[Stored items from a collection]
────────
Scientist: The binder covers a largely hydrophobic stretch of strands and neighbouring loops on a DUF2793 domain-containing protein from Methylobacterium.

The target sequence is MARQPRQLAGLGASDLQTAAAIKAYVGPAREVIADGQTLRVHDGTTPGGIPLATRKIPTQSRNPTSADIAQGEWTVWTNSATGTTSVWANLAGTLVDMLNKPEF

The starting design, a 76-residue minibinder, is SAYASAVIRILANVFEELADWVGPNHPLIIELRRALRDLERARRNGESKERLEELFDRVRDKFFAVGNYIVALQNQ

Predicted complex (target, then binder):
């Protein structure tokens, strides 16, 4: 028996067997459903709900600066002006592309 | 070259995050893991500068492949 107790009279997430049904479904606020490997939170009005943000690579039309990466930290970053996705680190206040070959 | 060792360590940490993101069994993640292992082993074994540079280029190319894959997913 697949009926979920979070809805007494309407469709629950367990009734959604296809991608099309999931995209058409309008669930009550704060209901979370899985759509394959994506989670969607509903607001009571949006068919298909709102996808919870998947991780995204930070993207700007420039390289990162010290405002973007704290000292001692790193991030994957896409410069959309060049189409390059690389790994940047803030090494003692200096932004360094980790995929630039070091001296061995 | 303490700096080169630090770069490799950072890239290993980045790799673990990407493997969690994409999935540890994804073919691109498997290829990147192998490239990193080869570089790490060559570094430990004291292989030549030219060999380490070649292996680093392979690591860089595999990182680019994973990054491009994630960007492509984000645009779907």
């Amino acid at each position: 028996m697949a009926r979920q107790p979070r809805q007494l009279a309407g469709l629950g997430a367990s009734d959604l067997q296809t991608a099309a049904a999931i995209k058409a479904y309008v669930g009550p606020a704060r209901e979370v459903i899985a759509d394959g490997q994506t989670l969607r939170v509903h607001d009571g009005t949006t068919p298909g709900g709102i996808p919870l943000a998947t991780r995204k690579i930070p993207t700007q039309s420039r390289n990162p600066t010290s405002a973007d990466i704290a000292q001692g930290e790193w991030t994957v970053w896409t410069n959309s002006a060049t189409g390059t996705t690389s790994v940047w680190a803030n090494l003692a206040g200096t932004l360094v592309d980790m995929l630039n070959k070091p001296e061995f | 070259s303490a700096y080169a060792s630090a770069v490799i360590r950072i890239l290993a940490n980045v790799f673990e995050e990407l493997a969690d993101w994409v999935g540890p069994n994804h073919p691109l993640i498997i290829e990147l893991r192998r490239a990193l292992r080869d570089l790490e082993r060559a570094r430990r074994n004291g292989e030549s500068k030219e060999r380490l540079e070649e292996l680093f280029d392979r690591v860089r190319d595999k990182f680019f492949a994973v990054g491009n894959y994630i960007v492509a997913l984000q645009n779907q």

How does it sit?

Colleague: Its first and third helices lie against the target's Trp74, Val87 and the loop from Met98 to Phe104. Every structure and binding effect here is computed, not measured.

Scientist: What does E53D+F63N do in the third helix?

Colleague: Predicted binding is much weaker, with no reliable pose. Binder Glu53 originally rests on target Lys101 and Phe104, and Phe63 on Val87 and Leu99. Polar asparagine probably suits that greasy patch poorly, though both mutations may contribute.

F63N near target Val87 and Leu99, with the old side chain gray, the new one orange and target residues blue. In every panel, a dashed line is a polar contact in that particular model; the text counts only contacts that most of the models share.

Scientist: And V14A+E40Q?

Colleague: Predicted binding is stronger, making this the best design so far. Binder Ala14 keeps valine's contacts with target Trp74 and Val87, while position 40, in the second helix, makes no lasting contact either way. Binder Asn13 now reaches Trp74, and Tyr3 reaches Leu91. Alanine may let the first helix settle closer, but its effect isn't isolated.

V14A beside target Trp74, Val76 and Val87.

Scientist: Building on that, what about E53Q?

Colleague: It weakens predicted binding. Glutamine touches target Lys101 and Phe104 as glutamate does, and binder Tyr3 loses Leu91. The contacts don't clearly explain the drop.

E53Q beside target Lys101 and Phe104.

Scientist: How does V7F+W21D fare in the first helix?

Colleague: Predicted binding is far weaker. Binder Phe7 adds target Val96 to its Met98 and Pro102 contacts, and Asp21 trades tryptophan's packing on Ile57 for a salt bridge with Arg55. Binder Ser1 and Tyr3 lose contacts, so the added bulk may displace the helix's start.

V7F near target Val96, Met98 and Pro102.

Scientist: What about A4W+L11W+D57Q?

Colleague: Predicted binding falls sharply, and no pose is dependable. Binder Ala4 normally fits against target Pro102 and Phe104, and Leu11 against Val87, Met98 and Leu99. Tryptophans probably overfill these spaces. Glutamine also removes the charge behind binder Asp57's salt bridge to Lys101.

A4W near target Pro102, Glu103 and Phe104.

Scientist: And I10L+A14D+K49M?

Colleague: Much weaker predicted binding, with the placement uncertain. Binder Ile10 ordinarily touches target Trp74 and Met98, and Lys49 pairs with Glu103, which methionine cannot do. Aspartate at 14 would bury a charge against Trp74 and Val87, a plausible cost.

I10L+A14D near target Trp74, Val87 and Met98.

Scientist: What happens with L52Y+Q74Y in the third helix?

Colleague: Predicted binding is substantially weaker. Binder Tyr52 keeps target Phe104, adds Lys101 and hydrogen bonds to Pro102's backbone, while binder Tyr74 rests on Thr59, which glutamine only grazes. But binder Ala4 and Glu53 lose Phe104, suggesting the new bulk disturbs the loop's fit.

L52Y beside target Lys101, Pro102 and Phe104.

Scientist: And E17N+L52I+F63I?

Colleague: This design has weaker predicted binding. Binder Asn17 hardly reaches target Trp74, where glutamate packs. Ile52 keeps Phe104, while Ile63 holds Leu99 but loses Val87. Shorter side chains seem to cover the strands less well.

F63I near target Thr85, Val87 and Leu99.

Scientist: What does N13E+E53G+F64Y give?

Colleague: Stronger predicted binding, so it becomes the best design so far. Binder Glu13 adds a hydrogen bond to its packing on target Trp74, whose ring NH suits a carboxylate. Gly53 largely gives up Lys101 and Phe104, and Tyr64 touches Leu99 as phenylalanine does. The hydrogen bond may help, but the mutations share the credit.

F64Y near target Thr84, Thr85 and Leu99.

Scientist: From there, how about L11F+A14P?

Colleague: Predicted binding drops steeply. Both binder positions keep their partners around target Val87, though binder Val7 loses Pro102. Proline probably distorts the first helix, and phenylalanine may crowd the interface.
────────
* WORK ORDER *
What you return must be the lines above that run from the line with "Colleague: Predicted binding is far" to the line with "Scientist: And I10L+A14D+K49M?", inclusive, each copied exactly.

* ANSWER SPACE *
Colleague: Predicted binding is far weaker. Binder Phe7 adds target Val96 to its Met98 and Pro102 contacts, and Asp21 trades tryptophan's packing on Ile57 for a salt bridge with Arg55. Binder Ser1 and Tyr3 lose contacts, so the added bulk may displace the helix's start.

V7F near target Val96, Met98 and Pro102.

Scientist: What about A4W+L11W+D57Q?

Colleague: Predicted binding falls sharply, and no pose is dependable. Binder Ala4 normally fits against target Pro102 and Phe104, and Leu11 against Val87, Met98 and Leu99. Tryptophans probably overfill these spaces. Glutamine also removes the charge behind binder Asp57's salt bridge to Lys101.

A4W near target Pro102, Glu103 and Phe104.

Scientist: And I10L+A14D+K49M?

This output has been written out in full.